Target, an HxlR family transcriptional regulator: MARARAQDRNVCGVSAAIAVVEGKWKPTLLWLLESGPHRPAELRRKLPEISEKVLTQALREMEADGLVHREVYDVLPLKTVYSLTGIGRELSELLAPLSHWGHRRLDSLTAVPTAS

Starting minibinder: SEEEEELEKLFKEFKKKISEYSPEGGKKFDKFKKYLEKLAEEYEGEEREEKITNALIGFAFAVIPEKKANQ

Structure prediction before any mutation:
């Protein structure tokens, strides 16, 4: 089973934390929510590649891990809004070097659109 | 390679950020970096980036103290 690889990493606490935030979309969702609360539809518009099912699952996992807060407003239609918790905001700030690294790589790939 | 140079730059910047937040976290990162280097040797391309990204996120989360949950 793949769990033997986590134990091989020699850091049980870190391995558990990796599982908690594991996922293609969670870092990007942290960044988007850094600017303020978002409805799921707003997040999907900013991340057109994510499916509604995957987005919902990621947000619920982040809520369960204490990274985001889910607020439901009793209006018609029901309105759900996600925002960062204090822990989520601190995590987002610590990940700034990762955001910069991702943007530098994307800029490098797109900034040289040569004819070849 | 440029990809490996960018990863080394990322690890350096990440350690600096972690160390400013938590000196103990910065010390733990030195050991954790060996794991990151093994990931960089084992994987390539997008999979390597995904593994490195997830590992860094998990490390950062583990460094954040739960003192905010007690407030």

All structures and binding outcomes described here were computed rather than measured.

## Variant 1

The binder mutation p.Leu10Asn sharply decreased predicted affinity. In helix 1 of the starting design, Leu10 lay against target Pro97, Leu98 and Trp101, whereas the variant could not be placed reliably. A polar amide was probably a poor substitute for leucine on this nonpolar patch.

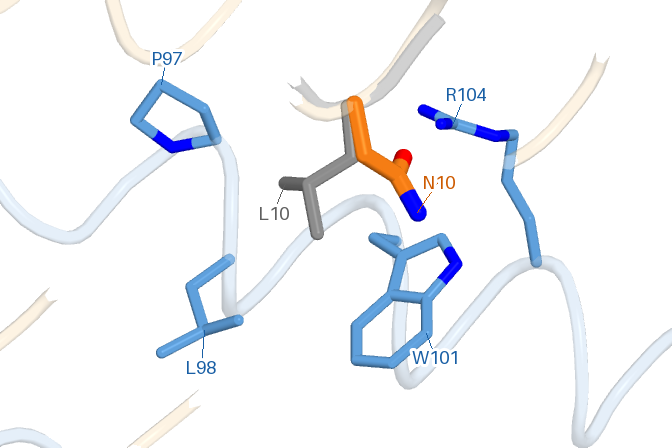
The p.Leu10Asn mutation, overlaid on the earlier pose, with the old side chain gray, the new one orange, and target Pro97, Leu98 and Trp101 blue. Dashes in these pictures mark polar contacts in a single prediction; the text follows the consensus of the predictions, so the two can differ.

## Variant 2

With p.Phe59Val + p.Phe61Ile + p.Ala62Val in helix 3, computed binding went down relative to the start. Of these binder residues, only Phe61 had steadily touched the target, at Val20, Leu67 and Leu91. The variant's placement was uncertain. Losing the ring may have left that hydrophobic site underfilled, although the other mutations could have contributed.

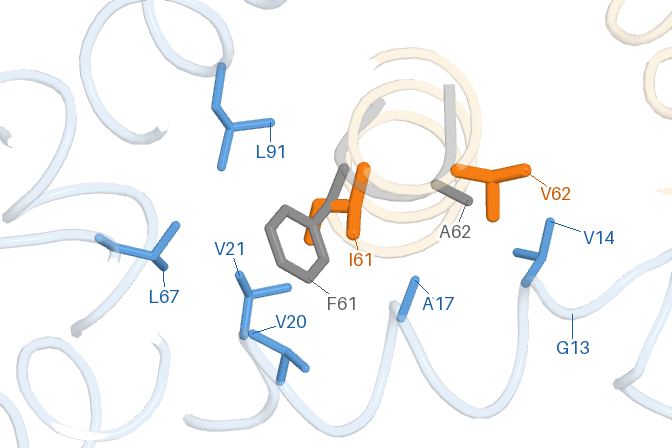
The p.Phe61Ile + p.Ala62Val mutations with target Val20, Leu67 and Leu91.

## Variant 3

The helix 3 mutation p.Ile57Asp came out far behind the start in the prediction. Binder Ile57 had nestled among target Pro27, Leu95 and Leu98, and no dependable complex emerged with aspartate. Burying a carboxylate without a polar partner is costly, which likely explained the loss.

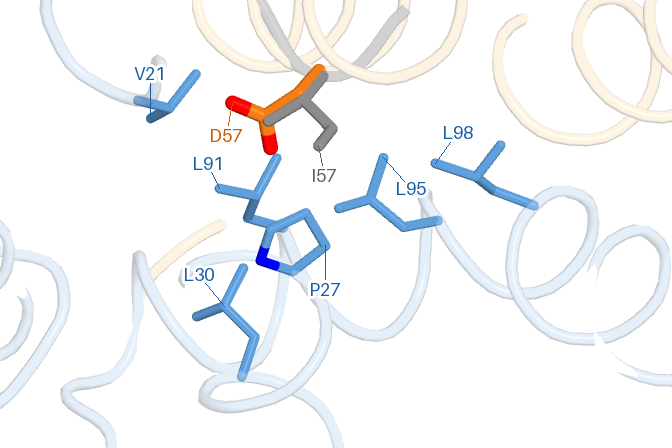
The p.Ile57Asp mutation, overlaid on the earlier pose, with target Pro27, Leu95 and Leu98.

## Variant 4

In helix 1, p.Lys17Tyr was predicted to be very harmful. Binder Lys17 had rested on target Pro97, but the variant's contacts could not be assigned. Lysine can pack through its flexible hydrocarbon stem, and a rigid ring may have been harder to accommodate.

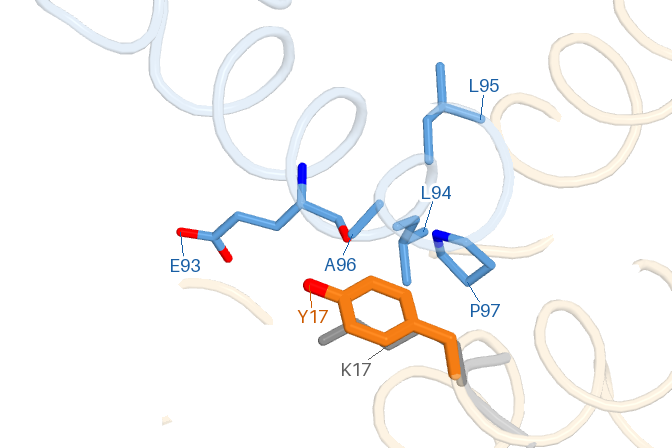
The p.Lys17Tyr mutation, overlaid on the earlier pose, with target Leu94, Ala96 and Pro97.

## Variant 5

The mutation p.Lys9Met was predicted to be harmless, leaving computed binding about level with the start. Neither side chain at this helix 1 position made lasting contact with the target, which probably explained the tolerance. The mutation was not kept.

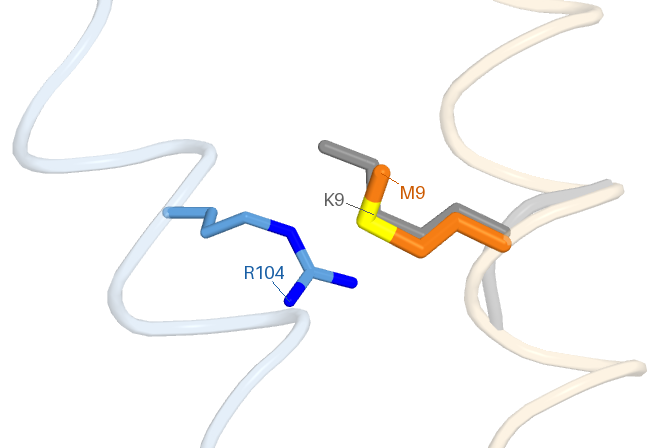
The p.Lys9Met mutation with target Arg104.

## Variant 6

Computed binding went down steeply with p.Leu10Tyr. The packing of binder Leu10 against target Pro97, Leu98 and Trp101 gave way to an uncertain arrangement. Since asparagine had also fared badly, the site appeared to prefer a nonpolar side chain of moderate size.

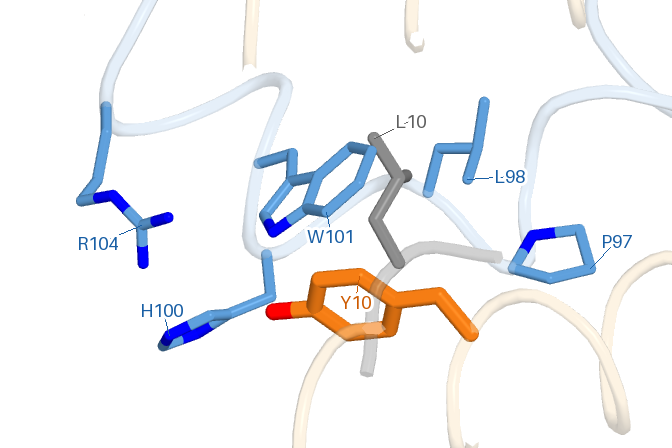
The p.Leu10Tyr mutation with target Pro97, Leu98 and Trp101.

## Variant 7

====================

▶ [TASK STATEMENT]: Transcribe the listing above exactly, but only from the line with "## Variant 1" through the line with "## Variant 6". Include both of those lines and omit the pictures.

▶ [SOLUTION TO THE EXERCISE]:
## Variant 1

The binder mutation p.Leu10Asn sharply decreased predicted affinity. In helix 1 of the starting design, Leu10 lay against target Pro97, Leu98 and Trp101, whereas the variant could not be placed reliably. A polar amide was probably a poor substitute for leucine on this nonpolar patch.

The p.Leu10Asn mutation, overlaid on the earlier pose, with the old side chain gray, the new one orange, and target Pro97, Leu98 and Trp101 blue. Dashes in these pictures mark polar contacts in a single prediction; the text follows the consensus of the predictions, so the two can differ.

## Variant 2

With p.Phe59Val + p.Phe61Ile + p.Ala62Val in helix 3, computed binding went down relative to the start. Of these binder residues, only Phe61 had steadily touched the target, at Val20, Leu67 and Leu91. The variant's placement was uncertain. Losing the ring may have left that hydrophobic site underfilled, although the other mutations could have contributed.

The p.Phe61Ile + p.Ala62Val mutations with target Val20, Leu67 and Leu91.

## Variant 3

The helix 3 mutation p.Ile57Asp came out far behind the start in the prediction. Binder Ile57 had nestled among target Pro27, Leu95 and Leu98, and no dependable complex emerged with aspartate. Burying a carboxylate without a polar partner is costly, which likely explained the loss.

The p.Ile57Asp mutation, overlaid on the earlier pose, with target Pro27, Leu95 and Leu98.

## Variant 4

In helix 1, p.Lys17Tyr was predicted to be very harmful. Binder Lys17 had rested on target Pro97, but the variant's contacts could not be assigned. Lysine can pack through its flexible hydrocarbon stem, and a rigid ring may have been harder to accommodate.

The p.Lys17Tyr mutation, overlaid on the earlier pose, with target Leu94, Ala96 and Pro97.

## Variant 5

The mutation p.Lys9Met was predicted to be harmless, leaving computed binding about level with the start. Neither side chain at this helix 1 position made lasting contact with the target, which probably explained the tolerance. The mutation was not kept.

The p.Lys9Met mutation with target Arg104.

## Variant 6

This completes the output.